DIRECTIONS:
For this task, output every entry below exactly and omit the pictures.

(Dataset entries)
—————

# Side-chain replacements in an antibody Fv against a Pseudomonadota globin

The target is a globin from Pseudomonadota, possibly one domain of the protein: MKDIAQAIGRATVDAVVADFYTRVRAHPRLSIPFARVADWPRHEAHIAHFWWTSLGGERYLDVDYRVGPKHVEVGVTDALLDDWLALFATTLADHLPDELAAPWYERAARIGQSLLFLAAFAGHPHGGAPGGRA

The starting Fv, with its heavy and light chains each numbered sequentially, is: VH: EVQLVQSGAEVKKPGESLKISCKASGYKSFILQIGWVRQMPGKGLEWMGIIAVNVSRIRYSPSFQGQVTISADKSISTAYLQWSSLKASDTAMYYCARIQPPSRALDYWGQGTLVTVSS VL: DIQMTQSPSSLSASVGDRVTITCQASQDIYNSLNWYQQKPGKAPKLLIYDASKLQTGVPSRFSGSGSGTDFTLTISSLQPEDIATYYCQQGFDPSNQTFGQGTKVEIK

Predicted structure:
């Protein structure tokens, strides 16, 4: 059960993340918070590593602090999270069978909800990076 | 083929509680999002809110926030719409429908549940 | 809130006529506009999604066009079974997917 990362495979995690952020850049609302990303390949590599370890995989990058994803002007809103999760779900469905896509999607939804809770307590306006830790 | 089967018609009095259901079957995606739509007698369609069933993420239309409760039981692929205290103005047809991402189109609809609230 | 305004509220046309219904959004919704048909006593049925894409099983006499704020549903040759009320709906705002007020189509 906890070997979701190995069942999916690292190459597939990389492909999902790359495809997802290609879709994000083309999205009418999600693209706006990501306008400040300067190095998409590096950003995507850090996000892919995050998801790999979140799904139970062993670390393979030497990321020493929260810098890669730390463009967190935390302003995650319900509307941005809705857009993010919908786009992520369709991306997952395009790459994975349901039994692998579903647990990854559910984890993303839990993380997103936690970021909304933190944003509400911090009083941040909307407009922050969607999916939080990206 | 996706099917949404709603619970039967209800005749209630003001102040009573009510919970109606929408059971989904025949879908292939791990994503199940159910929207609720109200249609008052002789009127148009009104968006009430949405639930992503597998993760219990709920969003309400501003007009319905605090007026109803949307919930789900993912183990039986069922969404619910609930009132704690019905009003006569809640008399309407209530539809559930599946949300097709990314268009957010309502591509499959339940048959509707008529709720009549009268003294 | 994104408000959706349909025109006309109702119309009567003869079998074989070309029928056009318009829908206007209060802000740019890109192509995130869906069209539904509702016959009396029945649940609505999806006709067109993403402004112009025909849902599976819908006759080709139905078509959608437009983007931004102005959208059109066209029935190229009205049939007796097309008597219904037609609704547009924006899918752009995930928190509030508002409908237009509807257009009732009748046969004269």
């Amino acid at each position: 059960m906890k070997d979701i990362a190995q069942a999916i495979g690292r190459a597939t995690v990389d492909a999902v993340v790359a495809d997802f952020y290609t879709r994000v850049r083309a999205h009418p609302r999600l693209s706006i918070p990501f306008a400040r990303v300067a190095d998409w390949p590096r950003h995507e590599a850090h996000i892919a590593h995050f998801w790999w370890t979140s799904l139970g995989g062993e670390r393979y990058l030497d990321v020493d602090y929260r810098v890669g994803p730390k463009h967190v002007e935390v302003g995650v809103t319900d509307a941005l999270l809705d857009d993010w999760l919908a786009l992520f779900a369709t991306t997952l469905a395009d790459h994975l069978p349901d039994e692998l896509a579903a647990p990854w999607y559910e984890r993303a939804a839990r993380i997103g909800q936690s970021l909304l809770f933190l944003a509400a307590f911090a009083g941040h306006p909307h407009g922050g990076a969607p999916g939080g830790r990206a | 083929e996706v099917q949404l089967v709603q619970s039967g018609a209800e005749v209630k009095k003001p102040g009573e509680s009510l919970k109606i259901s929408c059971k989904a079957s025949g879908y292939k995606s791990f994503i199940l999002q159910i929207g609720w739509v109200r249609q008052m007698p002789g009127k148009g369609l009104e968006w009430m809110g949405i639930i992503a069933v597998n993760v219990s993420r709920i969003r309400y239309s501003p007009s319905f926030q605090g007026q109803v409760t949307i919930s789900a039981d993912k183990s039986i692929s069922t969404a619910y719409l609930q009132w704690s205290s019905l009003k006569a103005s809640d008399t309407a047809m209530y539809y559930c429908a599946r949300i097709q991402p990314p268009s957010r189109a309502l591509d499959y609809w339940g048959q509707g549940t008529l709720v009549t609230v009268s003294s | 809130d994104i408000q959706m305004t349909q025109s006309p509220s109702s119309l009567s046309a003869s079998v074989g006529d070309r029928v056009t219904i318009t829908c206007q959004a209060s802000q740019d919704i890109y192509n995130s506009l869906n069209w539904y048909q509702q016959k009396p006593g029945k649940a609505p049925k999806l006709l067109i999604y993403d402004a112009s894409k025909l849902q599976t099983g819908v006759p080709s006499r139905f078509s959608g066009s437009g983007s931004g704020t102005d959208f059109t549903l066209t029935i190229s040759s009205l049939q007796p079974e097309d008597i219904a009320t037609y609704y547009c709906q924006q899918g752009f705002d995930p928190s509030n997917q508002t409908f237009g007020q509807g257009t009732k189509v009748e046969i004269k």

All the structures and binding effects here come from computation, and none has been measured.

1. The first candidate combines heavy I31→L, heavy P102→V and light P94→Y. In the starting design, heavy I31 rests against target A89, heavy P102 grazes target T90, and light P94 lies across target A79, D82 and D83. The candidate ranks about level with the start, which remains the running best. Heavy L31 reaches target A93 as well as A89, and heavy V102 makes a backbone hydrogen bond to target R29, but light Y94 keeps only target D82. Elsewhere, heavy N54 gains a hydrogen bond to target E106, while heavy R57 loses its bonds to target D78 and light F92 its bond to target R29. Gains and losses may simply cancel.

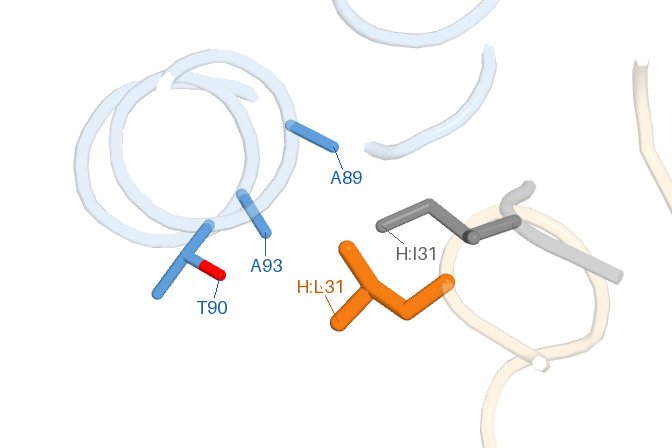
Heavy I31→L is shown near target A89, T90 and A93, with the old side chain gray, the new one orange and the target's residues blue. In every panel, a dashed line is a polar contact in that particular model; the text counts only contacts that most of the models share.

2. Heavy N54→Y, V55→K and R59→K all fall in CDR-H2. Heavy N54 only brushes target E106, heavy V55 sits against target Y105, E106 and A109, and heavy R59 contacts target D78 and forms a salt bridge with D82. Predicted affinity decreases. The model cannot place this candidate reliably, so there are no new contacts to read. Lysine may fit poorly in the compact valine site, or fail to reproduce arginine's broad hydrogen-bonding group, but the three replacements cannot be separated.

—————

YOUR SOLUTION:
# Side-chain replacements in an antibody Fv against a Pseudomonadota globin

The target is a globin from Pseudomonadota, possibly one domain of the protein: MKDIAQAIGRATVDAVVADFYTRVRAHPRLSIPFARVADWPRHEAHIAHFWWTSLGGERYLDVDYRVGPKHVEVGVTDALLDDWLALFATTLADHLPDELAAPWYERAARIGQSLLFLAAFAGHPHGGAPGGRA

The starting Fv, with its heavy and light chains each numbered sequentially, is: VH: EVQLVQSGAEVKKPGESLKISCKASGYKSFILQIGWVRQMPGKGLEWMGIIAVNVSRIRYSPSFQGQVTISADKSISTAYLQWSSLKASDTAMYYCARIQPPSRALDYWGQGTLVTVSS VL: DIQMTQSPSSLSASVGDRVTITCQASQDIYNSLNWYQQKPGKAPKLLIYDASKLQTGVPSRFSGSGSGTDFTLTISSLQPEDIATYYCQQGFDPSNQTFGQGTKVEIK

Predicted structure:
């Protein structure tokens, strides 16, 4: 059960993340918070590593602090999270069978909800990076 | 083929509680999002809110926030719409429908549940 | 809130006529506009999604066009079974997917 990362495979995690952020850049609302990303390949590599370890995989990058994803002007809103999760779900469905896509999607939804809770307590306006830790 | 089967018609009095259901079957995606739509007698369609069933993420239309409760039981692929205290103005047809991402189109609809609230 | 305004509220046309219904959004919704048909006593049925894409099983006499704020549903040759009320709906705002007020189509 906890070997979701190995069942999916690292190459597939990389492909999902790359495809997802290609879709994000083309999205009418999600693209706006990501306008400040300067190095998409590096950003995507850090996000892919995050998801790999979140799904139970062993670390393979030497990321020493929260810098890669730390463009967190935390302003995650319900509307941005809705857009993010919908786009992520369709991306997952395009790459994975349901039994692998579903647990990854559910984890993303839990993380997103936690970021909304933190944003509400911090009083941040909307407009922050969607999916939080990206 | 996706099917949404709603619970039967209800005749209630003001102040009573009510919970109606929408059971989904025949879908292939791990994503199940159910929207609720109200249609008052002789009127148009009104968006009430949405639930992503597998993760219990709920969003309400501003007009319905605090007026109803949307919930789900993912183990039986069922969404619910609930009132704690019905009003006569809640008399309407209530539809559930599946949300097709990314268009957010309502591509499959339940048959509707008529709720009549009268003294 | 994104408000959706349909025109006309109702119309009567003869079998074989070309029928056009318009829908206007209060802000740019890109192509995130869906069209539904509702016959009396029945649940609505999806006709067109993403402004112009025909849902599976819908006759080709139905078509959608437009983007931004102005959208059109066209029935190229009205049939007796097309008597219904037609609704547009924006899918752009995930928190509030508002409908237009509807257009009732009748046969004269």
């Amino acid at each position: 059960m906890k070997d979701i990362a190995q069942a999916i495979g690292r190459a597939t995690v990389d492909a999902v993340v790359a495809d997802f952020y290609t879709r994000v850049r083309a999205h009418p609302r999600l693209s706006i918070p990501f306008a400040r990303v300067a190095d998409w390949p590096r950003h995507e590599a850090h996000i892919a590593h995050f998801w790999w370890t979140s799904l139970g995989g062993e670390r393979y990058l030497d990321v020493d602090y929260r810098v890669g994803p730390k463009h967190v002007e935390v302003g995650v809103t319900d509307a941005l999270l809705d857009d993010w999760l919908a786009l992520f779900a369709t991306t997952l469905a395009d790459h994975l069978p349901d039994e692998l896509a579903a647990p990854w999607y559910e984890r993303a939804a839990r993380i997103g909800q936690s970021l909304l809770f933190l944003a509400a307590f911090a009083g941040h306006p909307h407009g922050g990076a969607p999916g939080g830790r990206a | 083929e996706v099917q949404l089967v709603q619970s039967g018609a209800e005749v209630k009095k003001p102040g009573e509680s009510l919970k109606i259901s929408c059971k989904a079957s025949g879908y292939k995606s791990f994503i199940l999002q159910i929207g609720w739509v109200r249609q008052m007698p002789g009127k148009g369609l009104e968006w009430m809110g949405i639930i992503a069933v597998n993760v219990s993420r709920i969003r309400y239309s501003p007009s319905f926030q605090g007026q109803v409760t949307i919930s789900a039981d993912k183990s039986i692929s069922t969404a619910y719409l609930q009132w704690s205290s019905l009003k006569a103005s809640d008399t309407a047809m209530y539809y559930c429908a599946r949300i097709q991402p990314p268009s957010r189109a309502l591509d499959y609809w339940g048959q509707g549940t008529l709720v009549t609230v009268s003294s | 809130d994104i408000q959706m305004t349909q025109s006309p509220s109702s119309l009567s046309a003869s079998v074989g006529d070309r029928v056009t219904i318009t829908c206007q959004a209060s802000q740019d919704i890109y192509n995130s506009l869906n069209w539904y048909q509702q016959k009396p006593g029945k649940a609505p049925k999806l006709l067109i999604y993403d402004a112009s894409k025909l849902q599976t099983g819908v006759p080709s006499r139905f078509s959608g066009s437009g983007s931004g704020t102005d959208f059109t549903l066209t029935i190229s040759s009205l049939q007796p079974e097309d008597i219904a009320t037609y609704y547009c709906q924006q899918g752009f705002d995930p928190s509030n997917q508002t409908f237009g007020q509807g257009t009732k189509v009748e046969i004269k």

All the structures and binding effects here come from computation, and none has been measured.

1. The first candidate combines heavy I31→L, heavy P102→V and light P94→Y. In the starting design, heavy I31 rests against target A89, heavy P102 grazes target T90, and light P94 lies across target A79, D82 and D83. The candidate ranks about level with the start, which remains the running best. Heavy L31 reaches target A93 as well as A89, and heavy V102 makes a backbone hydrogen bond to target R29, but light Y94 keeps only target D82. Elsewhere, heavy N54 gains a hydrogen bond to target E106, while heavy R57 loses its bonds to target D78 and light F92 its bond to target R29. Gains and losses may simply cancel.

Heavy I31→L is shown near target A89, T90 and A93, with the old side chain gray, the new one orange and the target's residues blue. In every panel, a dashed line is a polar contact in that particular model; the text counts only contacts that most of the models share.

2. Heavy N54→Y, V55→K and R59→K all fall in CDR-H2. Heavy N54 only brushes target E106, heavy V55 sits against target Y105, E106 and A109, and heavy R59 contacts target D78 and forms a salt bridge with D82. Predicted affinity decreases. The model cannot place this candidate reliably, so there are no new contacts to read. Lysine may fit poorly in the compact valine site, or fail to reproduce arginine's broad hydrogen-bonding group, but the three replacements cannot be separated.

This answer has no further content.